## The problem
Images should not appear in the copy, yet every line of the listing below must be printed exactly.

## Supplied material
= = = = = = =
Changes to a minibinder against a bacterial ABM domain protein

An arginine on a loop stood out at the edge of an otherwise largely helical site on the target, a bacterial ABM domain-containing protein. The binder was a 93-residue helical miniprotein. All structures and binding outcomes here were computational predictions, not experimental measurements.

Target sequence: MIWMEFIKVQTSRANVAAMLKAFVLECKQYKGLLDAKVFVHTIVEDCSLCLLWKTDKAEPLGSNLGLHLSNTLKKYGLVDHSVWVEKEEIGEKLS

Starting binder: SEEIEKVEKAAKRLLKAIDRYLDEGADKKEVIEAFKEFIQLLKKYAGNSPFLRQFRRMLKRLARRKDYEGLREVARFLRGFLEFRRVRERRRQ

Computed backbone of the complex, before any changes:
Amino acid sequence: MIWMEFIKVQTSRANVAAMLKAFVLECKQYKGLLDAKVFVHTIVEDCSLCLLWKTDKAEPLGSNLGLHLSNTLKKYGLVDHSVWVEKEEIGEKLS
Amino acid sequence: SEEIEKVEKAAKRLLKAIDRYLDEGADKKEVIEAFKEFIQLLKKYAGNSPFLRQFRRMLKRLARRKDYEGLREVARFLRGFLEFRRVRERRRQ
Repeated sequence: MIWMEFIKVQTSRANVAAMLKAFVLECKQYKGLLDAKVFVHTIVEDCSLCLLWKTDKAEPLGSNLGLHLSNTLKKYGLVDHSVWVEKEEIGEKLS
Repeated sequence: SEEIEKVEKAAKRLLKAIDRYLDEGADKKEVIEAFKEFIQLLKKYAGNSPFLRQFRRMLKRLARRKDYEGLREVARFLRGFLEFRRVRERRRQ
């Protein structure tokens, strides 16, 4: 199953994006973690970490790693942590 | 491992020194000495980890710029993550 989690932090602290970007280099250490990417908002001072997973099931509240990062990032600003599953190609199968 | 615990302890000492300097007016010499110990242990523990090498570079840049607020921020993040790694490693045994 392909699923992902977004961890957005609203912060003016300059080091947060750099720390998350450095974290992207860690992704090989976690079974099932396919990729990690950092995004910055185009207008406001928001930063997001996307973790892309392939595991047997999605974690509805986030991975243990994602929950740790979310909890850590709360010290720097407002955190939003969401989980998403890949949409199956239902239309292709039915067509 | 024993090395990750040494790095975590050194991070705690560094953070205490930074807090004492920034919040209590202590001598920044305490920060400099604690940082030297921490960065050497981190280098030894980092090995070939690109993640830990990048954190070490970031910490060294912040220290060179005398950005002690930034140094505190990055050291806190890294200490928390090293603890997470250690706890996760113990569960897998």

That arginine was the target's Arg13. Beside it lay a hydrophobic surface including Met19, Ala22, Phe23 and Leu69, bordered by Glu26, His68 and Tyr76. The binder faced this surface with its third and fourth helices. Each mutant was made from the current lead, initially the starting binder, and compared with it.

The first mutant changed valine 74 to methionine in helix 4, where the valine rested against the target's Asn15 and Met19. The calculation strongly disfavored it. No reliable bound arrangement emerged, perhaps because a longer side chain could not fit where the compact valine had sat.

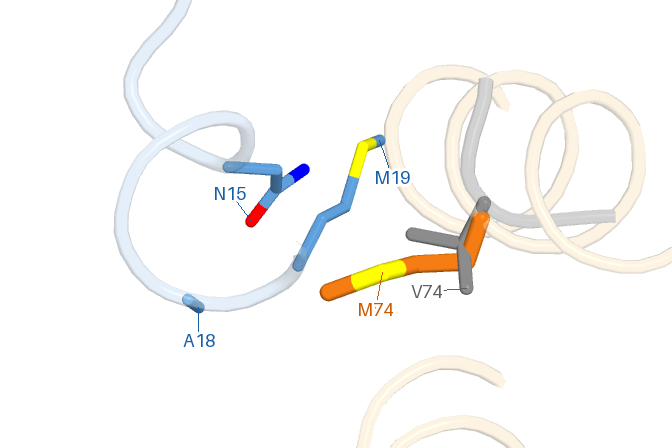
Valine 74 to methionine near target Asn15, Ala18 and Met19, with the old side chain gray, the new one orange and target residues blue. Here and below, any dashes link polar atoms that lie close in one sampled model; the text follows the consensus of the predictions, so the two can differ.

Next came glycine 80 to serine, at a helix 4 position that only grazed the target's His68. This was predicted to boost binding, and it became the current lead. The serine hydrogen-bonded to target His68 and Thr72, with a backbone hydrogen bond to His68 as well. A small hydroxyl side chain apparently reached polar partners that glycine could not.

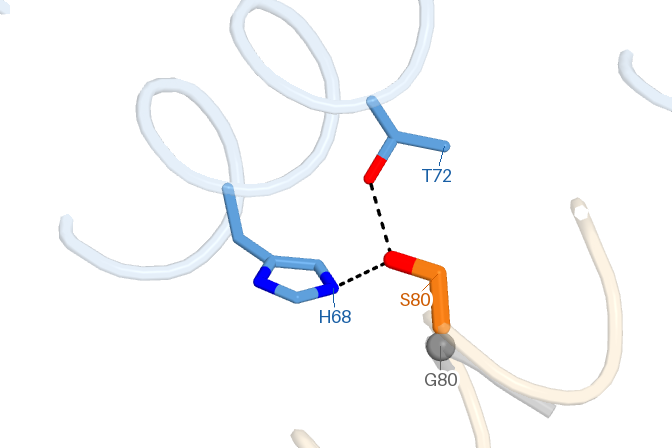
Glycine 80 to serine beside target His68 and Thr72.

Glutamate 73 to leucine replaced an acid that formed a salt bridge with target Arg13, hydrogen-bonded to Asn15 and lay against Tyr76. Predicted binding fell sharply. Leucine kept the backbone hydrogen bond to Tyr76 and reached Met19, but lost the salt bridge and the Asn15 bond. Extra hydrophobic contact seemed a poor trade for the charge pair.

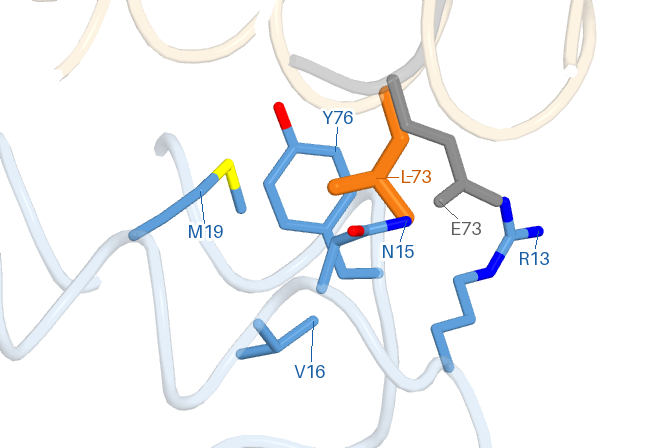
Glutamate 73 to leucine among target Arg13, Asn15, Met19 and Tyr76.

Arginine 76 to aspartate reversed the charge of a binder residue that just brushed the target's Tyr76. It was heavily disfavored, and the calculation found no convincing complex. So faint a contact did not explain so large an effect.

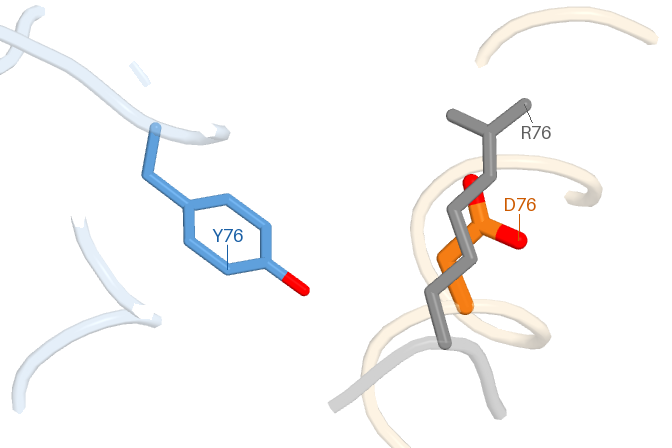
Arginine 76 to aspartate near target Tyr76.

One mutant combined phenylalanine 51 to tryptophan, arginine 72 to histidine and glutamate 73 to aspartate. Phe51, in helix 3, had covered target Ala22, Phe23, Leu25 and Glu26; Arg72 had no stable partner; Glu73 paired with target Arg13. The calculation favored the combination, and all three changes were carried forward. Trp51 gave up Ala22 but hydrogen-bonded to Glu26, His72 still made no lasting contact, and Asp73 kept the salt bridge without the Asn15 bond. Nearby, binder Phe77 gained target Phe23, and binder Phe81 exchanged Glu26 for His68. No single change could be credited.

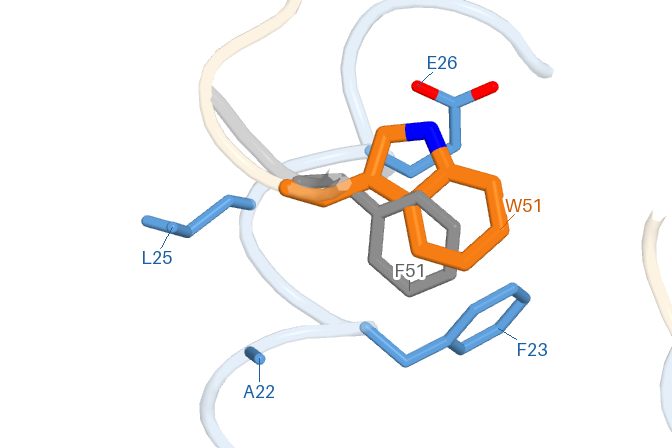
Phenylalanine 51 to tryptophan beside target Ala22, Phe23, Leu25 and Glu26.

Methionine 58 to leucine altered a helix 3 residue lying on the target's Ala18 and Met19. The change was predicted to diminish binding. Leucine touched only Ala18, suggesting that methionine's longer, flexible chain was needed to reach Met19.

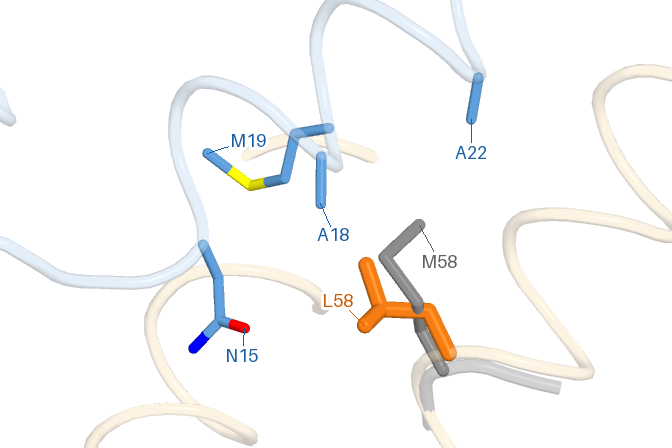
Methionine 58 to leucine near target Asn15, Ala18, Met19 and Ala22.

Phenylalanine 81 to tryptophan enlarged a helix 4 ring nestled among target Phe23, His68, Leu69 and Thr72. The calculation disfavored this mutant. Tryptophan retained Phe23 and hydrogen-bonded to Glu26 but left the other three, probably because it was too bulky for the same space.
= = = = = = =
## Result of the task
Changes to a minibinder against a bacterial ABM domain protein

An arginine on a loop stood out at the edge of an otherwise largely helical site on the target, a bacterial ABM domain-containing protein. The binder was a 93-residue helical miniprotein. All structures and binding outcomes here were computational predictions, not experimental measurements.

Target sequence: MIWMEFIKVQTSRANVAAMLKAFVLECKQYKGLLDAKVFVHTIVEDCSLCLLWKTDKAEPLGSNLGLHLSNTLKKYGLVDHSVWVEKEEIGEKLS

Starting binder: SEEIEKVEKAAKRLLKAIDRYLDEGADKKEVIEAFKEFIQLLKKYAGNSPFLRQFRRMLKRLARRKDYEGLREVARFLRGFLEFRRVRERRRQ

Computed backbone of the complex, before any changes:
Amino acid sequence: MIWMEFIKVQTSRANVAAMLKAFVLECKQYKGLLDAKVFVHTIVEDCSLCLLWKTDKAEPLGSNLGLHLSNTLKKYGLVDHSVWVEKEEIGEKLS
Amino acid sequence: SEEIEKVEKAAKRLLKAIDRYLDEGADKKEVIEAFKEFIQLLKKYAGNSPFLRQFRRMLKRLARRKDYEGLREVARFLRGFLEFRRVRERRRQ
Repeated sequence: MIWMEFIKVQTSRANVAAMLKAFVLECKQYKGLLDAKVFVHTIVEDCSLCLLWKTDKAEPLGSNLGLHLSNTLKKYGLVDHSVWVEKEEIGEKLS
Repeated sequence: SEEIEKVEKAAKRLLKAIDRYLDEGADKKEVIEAFKEFIQLLKKYAGNSPFLRQFRRMLKRLARRKDYEGLREVARFLRGFLEFRRVRERRRQ
């Protein structure tokens, strides 16, 4: 199953994006973690970490790693942590 | 491992020194000495980890710029993550 989690932090602290970007280099250490990417908002001072997973099931509240990062990032600003599953190609199968 | 615990302890000492300097007016010499110990242990523990090498570079840049607020921020993040790694490693045994 392909699923992902977004961890957005609203912060003016300059080091947060750099720390998350450095974290992207860690992704090989976690079974099932396919990729990690950092995004910055185009207008406001928001930063997001996307973790892309392939595991047997999605974690509805986030991975243990994602929950740790979310909890850590709360010290720097407002955190939003969401989980998403890949949409199956239902239309292709039915067509 | 024993090395990750040494790095975590050194991070705690560094953070205490930074807090004492920034919040209590202590001598920044305490920060400099604690940082030297921490960065050497981190280098030894980092090995070939690109993640830990990048954190070490970031910490060294912040220290060179005398950005002690930034140094505190990055050291806190890294200490928390090293603890997470250690706890996760113990569960897998």

That arginine was the target's Arg13. Beside it lay a hydrophobic surface including Met19, Ala22, Phe23 and Leu69, bordered by Glu26, His68 and Tyr76. The binder faced this surface with its third and fourth helices. Each mutant was made from the current lead, initially the starting binder, and compared with it.

The first mutant changed valine 74 to methionine in helix 4, where the valine rested against the target's Asn15 and Met19. The calculation strongly disfavored it. No reliable bound arrangement emerged, perhaps because a longer side chain could not fit where the compact valine had sat.

Valine 74 to methionine near target Asn15, Ala18 and Met19, with the old side chain gray, the new one orange and target residues blue. Here and below, any dashes link polar atoms that lie close in one sampled model; the text follows the consensus of the predictions, so the two can differ.

Next came glycine 80 to serine, at a helix 4 position that only grazed the target's His68. This was predicted to boost binding, and it became the current lead. The serine hydrogen-bonded to target His68 and Thr72, with a backbone hydrogen bond to His68 as well. A small hydroxyl side chain apparently reached polar partners that glycine could not.

Glycine 80 to serine beside target His68 and Thr72.

Glutamate 73 to leucine replaced an acid that formed a salt bridge with target Arg13, hydrogen-bonded to Asn15 and lay against Tyr76. Predicted binding fell sharply. Leucine kept the backbone hydrogen bond to Tyr76 and reached Met19, but lost the salt bridge and the Asn15 bond. Extra hydrophobic contact seemed a poor trade for the charge pair.

Glutamate 73 to leucine among target Arg13, Asn15, Met19 and Tyr76.

Arginine 76 to aspartate reversed the charge of a binder residue that just brushed the target's Tyr76. It was heavily disfavored, and the calculation found no convincing complex. So faint a contact did not explain so large an effect.

Arginine 76 to aspartate near target Tyr76.

One mutant combined phenylalanine 51 to tryptophan, arginine 72 to histidine and glutamate 73 to aspartate. Phe51, in helix 3, had covered target Ala22, Phe23, Leu25 and Glu26; Arg72 had no stable partner; Glu73 paired with target Arg13. The calculation favored the combination, and all three changes were carried forward. Trp51 gave up Ala22 but hydrogen-bonded to Glu26, His72 still made no lasting contact, and Asp73 kept the salt bridge without the Asn15 bond. Nearby, binder Phe77 gained target Phe23, and binder Phe81 exchanged Glu26 for His68. No single change could be credited.

Phenylalanine 51 to tryptophan beside target Ala22, Phe23, Leu25 and Glu26.

Methionine 58 to leucine altered a helix 3 residue lying on the target's Ala18 and Met19. The change was predicted to diminish binding. Leucine touched only Ala18, suggesting that methionine's longer, flexible chain was needed to reach Met19.

Methionine 58 to leucine near target Asn15, Ala18, Met19 and Ala22.

Phenylalanine 81 to tryptophan enlarged a helix 4 ring nestled among target Phe23, His68, Leu69 and Thr72. The calculation disfavored this mutant. Tryptophan retained Phe23 and hydrogen-bonded to Glu26 but left the other three, probably because it was too bulky for the same space.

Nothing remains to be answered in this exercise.